Sharp Beckner's inequalities for axially symmetric functions on S6 and S8

We prove that for $N=6$ and 8, axially symmetric solutions to the Q-curvature type problem$\alpha P_{N}u+(N-1)!(1-\frac{e^{Nu}}{{\int }_{S^N}{e}^{Nu}})=0\text{on}{S}^N$ must be constants, provided that $\frac{1}{2}\le \alpha <1$ and the center of mass of u is at the origin. We also show that this result is sharp. This result closes the gap of the related results in [21], which proved a similar uniqueness result for $\alpha \ge 0.6168$ when $N=6$ and $\alpha \ge 0.8261$ when $N=8$. As a consequence, we attain the best constant of sharp Beckner's inequality for axially symmetric functions on $S^6$ and $S^8$ whose center of mass is at the origin and answer the generalized Chang-Yang conjecture positively in the axially symmetric case when $N=6$ and $N=8$. The improvement is based on two types of new estimates.
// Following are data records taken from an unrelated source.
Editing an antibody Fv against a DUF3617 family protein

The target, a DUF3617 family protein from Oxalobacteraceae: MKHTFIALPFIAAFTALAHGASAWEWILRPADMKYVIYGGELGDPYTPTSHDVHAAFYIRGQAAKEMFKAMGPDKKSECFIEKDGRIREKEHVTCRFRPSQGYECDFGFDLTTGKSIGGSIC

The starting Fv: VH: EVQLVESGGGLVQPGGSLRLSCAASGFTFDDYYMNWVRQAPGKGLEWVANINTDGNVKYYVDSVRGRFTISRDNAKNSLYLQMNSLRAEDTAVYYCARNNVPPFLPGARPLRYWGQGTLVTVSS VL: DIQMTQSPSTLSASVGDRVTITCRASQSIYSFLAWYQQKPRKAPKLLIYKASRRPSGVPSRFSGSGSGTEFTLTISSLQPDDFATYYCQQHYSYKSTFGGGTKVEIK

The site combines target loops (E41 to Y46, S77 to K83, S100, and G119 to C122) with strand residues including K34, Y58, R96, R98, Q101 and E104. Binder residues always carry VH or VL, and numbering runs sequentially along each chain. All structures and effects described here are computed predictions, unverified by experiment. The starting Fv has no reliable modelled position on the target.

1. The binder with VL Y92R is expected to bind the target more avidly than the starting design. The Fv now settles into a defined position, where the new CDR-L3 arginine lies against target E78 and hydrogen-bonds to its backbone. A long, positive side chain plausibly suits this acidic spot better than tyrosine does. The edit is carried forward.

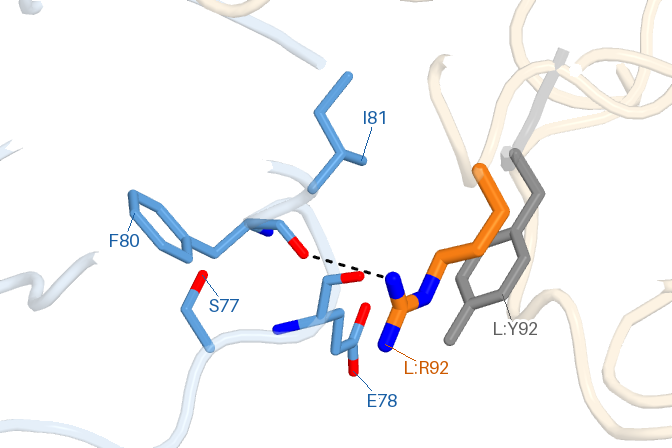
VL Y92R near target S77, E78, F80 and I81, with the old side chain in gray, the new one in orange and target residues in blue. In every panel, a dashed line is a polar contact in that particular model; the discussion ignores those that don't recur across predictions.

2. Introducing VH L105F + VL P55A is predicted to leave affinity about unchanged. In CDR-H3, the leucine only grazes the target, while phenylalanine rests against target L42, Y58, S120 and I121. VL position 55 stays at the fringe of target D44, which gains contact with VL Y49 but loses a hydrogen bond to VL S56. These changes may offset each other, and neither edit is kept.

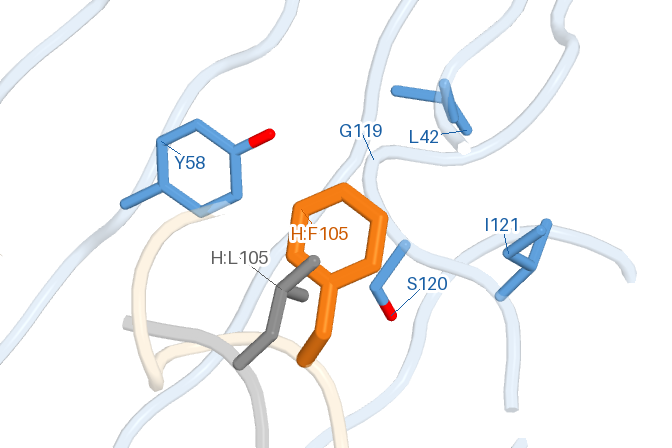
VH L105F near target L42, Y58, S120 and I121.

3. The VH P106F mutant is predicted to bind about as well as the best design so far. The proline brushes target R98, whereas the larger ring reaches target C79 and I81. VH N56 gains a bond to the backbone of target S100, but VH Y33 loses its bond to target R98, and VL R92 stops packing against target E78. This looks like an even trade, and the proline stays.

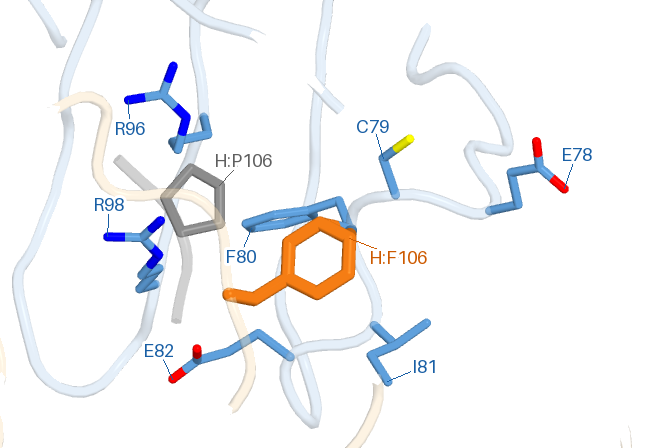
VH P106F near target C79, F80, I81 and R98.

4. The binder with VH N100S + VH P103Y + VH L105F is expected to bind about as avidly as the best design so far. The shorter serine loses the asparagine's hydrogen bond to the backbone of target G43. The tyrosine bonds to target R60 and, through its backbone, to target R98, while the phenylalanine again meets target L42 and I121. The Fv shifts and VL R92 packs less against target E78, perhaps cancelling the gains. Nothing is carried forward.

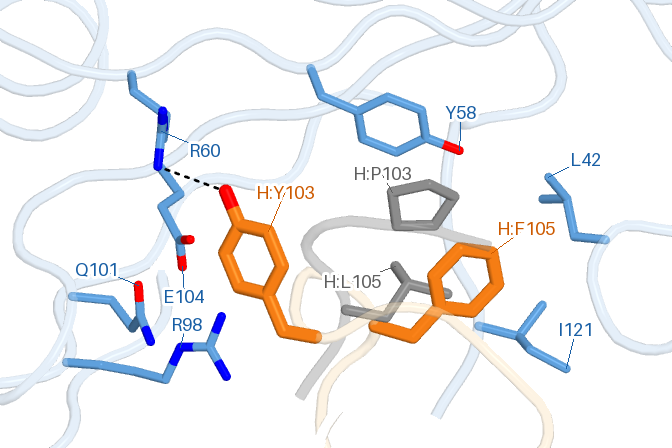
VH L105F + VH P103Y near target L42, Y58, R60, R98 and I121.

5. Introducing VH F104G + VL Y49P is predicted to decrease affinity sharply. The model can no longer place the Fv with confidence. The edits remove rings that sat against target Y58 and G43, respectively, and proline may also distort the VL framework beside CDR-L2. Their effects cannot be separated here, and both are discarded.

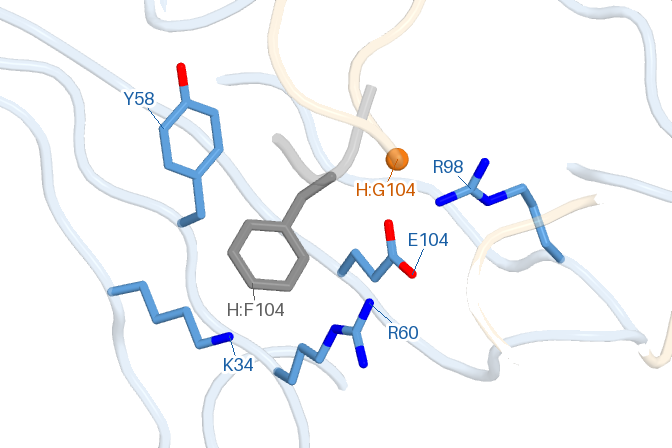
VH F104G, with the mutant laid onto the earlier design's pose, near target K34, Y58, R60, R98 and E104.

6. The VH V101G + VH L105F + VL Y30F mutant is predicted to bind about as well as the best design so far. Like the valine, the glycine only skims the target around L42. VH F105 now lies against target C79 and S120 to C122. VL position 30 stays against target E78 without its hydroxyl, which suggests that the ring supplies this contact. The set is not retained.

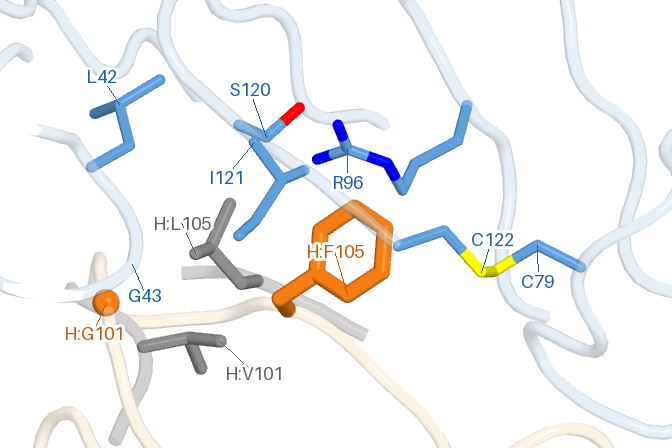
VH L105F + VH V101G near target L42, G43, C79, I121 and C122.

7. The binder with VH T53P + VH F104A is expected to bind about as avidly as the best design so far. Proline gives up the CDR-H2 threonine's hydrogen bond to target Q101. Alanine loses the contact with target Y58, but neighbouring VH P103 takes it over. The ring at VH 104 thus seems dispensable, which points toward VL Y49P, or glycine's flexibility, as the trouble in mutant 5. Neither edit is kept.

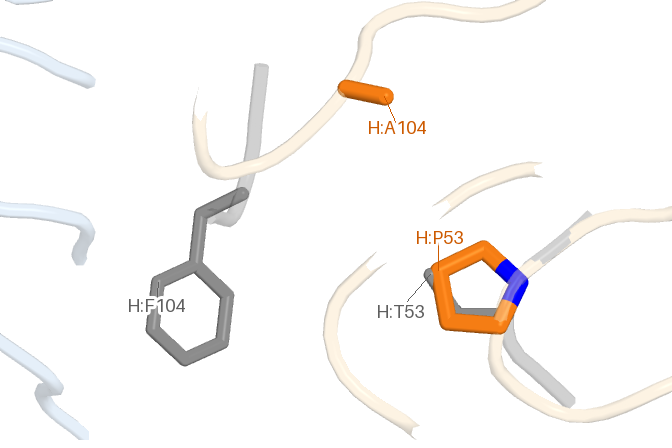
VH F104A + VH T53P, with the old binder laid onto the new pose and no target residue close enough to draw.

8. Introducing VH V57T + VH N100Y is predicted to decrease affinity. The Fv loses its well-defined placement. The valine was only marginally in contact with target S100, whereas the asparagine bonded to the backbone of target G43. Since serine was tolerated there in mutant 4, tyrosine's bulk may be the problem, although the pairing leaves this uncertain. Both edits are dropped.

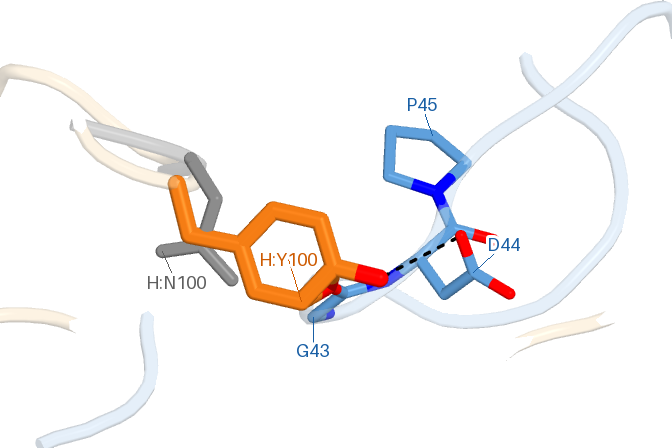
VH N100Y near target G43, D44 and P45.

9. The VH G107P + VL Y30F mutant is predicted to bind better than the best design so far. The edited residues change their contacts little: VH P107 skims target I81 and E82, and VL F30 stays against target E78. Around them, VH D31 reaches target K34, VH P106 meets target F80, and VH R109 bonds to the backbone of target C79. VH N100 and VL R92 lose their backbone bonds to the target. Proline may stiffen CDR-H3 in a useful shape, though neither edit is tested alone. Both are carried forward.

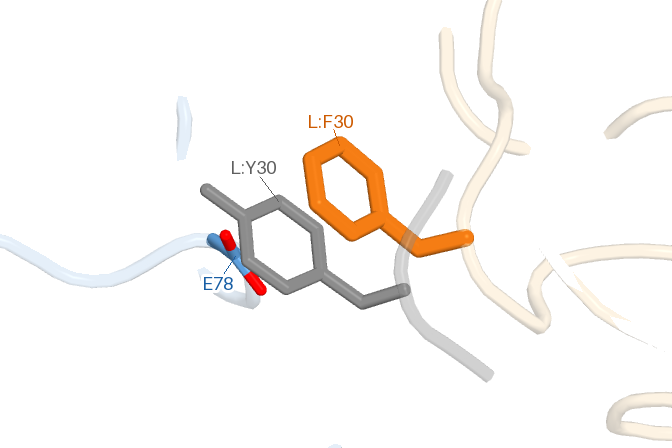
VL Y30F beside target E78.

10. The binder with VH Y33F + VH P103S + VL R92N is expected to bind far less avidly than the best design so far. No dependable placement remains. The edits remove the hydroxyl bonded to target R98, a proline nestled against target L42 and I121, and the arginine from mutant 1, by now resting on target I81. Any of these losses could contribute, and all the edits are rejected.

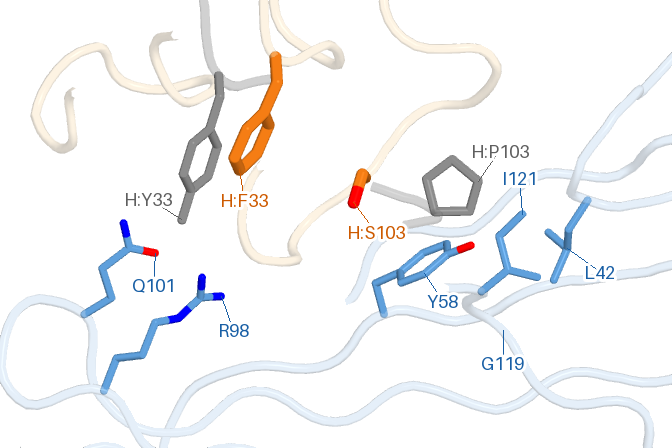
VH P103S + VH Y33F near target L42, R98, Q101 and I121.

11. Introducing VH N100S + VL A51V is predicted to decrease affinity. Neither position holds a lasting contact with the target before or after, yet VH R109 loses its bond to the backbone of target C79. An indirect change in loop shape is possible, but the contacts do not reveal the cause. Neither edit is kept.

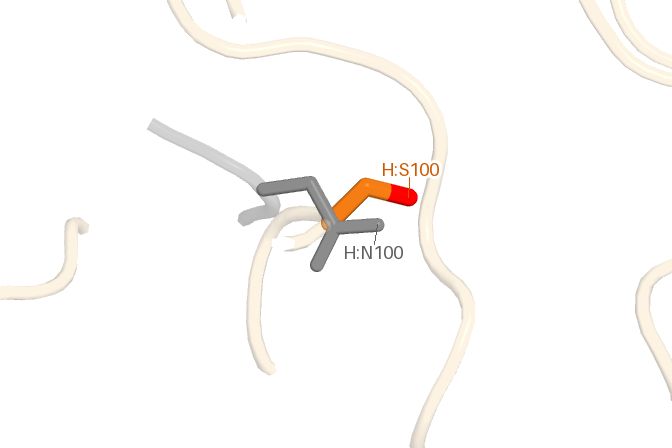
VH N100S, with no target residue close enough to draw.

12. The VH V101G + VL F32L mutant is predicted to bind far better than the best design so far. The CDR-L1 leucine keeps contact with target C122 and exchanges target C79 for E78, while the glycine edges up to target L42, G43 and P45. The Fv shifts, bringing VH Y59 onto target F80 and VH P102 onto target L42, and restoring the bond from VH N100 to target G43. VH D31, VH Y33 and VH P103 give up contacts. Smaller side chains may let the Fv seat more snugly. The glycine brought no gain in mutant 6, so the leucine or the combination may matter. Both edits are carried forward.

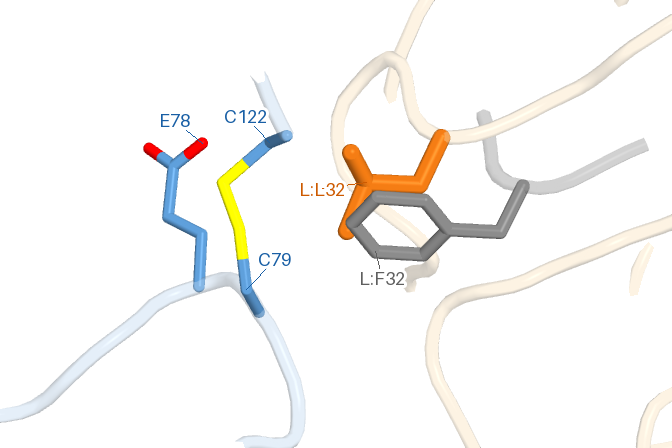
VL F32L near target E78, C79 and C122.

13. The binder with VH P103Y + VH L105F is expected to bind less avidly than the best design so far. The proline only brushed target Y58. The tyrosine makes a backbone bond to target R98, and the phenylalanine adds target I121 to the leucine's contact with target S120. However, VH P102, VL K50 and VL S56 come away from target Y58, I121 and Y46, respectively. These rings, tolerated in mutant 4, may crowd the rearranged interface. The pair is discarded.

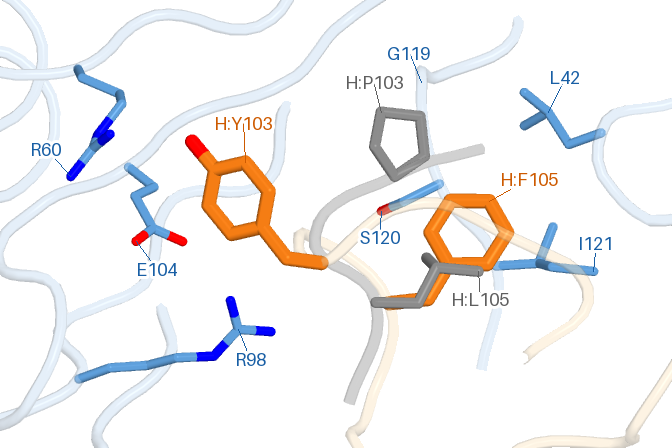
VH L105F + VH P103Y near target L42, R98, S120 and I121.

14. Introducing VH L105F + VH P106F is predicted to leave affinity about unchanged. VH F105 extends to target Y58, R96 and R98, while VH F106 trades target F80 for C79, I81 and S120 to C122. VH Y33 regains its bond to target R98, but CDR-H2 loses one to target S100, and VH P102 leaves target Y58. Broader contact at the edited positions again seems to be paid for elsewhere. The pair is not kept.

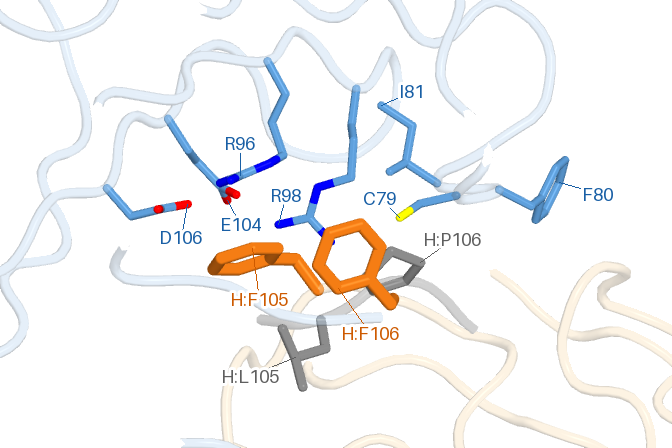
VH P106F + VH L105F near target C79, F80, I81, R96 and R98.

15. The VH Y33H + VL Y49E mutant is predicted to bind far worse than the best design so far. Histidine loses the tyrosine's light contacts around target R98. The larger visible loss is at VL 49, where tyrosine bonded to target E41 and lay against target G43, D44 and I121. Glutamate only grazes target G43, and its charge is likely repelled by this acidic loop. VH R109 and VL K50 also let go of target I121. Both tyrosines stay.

One is the refined estimate of the semi-norm ${\lfloor G\rfloor }^2$ using a new way of integration by parts. The other is a family of refined pointwise estimates (Lemma 3.7, Lemma 3.9) on Gegenbauer coefficients, which is established by the decaying estimates and cancellation property of Gegenbauer polynomials (Lemma 3.10, Proposition 3.11, Corollary 3.12). In particular, we use a three-fold line function when $N=8$ to further enhance the estimates of Gegenbauer polynomials.